A woman checks into a hotel to await the arrival of her husband coming home from WWII, only to become witness of a murder in an adjoining room. Thanks to really bad impulse control a man kills his wife while they discuss divorce to help him marry his lover. The dear witness falls into a catatonic shock, like every good woman in a psycho thriller should. It's a great way to spare the poor actress having to do much acting and enables the plot to progress, as the soon consulted psychiatrist is not only (young) Vincent Price, but also the murderer. The psychiatrist, Dr. Cross, talks the finally returned husband into committing her to his psychiatric clinic.
At first he only tries to brainwash her into forgetting what she witnessed, but soon his femme-fatal-ish lover, who works as a nurse in the clinic, convinces him to murder his patient in the course of insulin shock therapy.

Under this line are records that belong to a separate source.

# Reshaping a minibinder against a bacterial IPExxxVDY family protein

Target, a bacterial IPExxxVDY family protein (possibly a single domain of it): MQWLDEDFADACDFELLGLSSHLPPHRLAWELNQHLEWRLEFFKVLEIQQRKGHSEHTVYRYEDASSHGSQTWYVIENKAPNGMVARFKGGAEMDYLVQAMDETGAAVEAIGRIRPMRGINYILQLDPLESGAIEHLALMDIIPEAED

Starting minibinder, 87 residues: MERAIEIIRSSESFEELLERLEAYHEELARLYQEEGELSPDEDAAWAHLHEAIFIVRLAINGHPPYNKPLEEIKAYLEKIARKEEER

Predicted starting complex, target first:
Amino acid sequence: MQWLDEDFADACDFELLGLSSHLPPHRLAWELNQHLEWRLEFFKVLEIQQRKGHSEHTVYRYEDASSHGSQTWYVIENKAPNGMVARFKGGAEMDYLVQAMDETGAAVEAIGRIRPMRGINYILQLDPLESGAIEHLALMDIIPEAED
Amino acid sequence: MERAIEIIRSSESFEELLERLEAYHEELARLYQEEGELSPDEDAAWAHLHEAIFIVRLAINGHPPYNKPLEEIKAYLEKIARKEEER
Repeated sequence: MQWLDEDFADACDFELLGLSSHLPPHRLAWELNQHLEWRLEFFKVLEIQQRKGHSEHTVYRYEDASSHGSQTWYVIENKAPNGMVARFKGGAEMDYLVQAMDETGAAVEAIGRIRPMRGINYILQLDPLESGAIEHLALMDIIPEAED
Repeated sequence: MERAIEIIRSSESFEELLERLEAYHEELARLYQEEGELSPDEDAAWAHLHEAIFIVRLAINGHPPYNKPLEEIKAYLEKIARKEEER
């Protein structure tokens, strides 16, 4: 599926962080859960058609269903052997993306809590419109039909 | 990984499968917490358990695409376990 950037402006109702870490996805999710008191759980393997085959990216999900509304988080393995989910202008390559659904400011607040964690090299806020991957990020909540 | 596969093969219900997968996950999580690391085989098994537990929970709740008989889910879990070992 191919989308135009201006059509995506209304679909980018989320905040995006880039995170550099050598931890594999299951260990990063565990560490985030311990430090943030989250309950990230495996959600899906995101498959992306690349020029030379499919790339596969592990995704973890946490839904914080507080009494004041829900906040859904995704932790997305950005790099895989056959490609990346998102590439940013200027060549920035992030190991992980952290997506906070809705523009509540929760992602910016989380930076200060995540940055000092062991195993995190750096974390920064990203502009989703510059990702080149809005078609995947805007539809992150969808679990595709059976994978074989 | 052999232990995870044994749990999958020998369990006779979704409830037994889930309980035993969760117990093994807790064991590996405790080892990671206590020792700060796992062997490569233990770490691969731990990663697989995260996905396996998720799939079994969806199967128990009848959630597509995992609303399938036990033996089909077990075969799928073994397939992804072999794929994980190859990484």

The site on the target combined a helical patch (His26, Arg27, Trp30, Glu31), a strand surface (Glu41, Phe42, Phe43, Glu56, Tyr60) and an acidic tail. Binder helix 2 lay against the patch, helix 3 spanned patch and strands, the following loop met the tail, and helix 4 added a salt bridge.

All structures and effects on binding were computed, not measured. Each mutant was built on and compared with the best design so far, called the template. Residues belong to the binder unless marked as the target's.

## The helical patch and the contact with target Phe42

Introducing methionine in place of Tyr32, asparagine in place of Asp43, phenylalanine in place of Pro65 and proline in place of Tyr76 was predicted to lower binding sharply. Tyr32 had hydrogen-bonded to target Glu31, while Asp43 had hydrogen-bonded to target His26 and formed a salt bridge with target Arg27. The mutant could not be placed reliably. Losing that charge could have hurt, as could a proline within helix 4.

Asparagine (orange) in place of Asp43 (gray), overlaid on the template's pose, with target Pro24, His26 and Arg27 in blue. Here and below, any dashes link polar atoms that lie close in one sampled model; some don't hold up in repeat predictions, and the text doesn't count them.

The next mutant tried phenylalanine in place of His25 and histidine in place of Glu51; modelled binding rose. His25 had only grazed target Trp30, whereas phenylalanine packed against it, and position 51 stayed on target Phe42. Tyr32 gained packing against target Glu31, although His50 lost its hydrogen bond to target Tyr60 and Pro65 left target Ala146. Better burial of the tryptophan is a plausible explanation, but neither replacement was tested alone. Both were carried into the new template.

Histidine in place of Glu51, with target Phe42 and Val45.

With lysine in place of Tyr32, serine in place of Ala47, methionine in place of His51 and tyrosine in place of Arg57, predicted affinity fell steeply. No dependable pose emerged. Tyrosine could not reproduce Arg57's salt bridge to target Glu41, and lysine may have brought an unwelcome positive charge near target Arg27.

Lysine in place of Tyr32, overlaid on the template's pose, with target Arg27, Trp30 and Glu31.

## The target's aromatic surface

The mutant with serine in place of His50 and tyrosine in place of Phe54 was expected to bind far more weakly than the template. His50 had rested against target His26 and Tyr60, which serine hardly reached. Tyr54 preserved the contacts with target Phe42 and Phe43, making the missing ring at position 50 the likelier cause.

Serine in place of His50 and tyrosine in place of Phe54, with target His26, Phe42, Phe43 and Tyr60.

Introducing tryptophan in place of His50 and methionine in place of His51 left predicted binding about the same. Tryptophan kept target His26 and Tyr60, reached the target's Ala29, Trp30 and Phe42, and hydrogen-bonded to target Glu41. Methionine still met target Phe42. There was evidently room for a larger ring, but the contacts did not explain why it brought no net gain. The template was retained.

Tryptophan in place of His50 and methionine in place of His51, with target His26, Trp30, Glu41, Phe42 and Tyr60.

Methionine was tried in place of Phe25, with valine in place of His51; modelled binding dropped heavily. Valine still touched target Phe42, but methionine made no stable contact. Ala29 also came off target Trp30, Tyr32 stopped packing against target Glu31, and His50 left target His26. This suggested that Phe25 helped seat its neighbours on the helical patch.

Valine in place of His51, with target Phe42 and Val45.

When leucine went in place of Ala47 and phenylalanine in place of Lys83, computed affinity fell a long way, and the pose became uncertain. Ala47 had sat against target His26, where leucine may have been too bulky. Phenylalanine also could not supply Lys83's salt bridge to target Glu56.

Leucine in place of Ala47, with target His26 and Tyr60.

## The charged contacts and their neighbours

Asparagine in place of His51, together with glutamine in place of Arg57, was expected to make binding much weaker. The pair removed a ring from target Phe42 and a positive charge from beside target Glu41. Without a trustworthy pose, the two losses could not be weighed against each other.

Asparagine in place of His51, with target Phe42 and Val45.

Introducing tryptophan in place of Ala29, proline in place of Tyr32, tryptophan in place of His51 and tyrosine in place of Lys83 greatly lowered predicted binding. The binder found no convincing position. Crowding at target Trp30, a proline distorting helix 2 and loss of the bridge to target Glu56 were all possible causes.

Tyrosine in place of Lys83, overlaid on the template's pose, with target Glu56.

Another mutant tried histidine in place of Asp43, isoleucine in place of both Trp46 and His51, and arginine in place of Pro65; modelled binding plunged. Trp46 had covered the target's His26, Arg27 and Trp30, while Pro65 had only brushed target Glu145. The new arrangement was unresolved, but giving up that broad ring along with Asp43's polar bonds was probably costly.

As you can see, the script is not very original, but at least it is tight and plays quite well with the fear of sane people in the grip of a malicious psychiatric system. An effect that is even stronger on the modern viewer, since the state of psychiatry in the 40s today seems primitive and barbaric, treatments and curative principles dangerous and ineffective, not to say not quite sane.
The direction is mostly basic, though not distractingly so. In its early scenes the movie promises something more in a short but technically very interesting dream sequence. This kind of stylistic flourish sadly soon disappears.
And then there is Vincent Price, who doesn't portrait Dr. Cross as demonic maniac, but as a driven man full of self doubt who just isn't strong enough to do the right thing although he very much knows what is right or wrong. Price's performance is what gives Shock a much needed sense of originality and life and makes it a movie well worth seeing.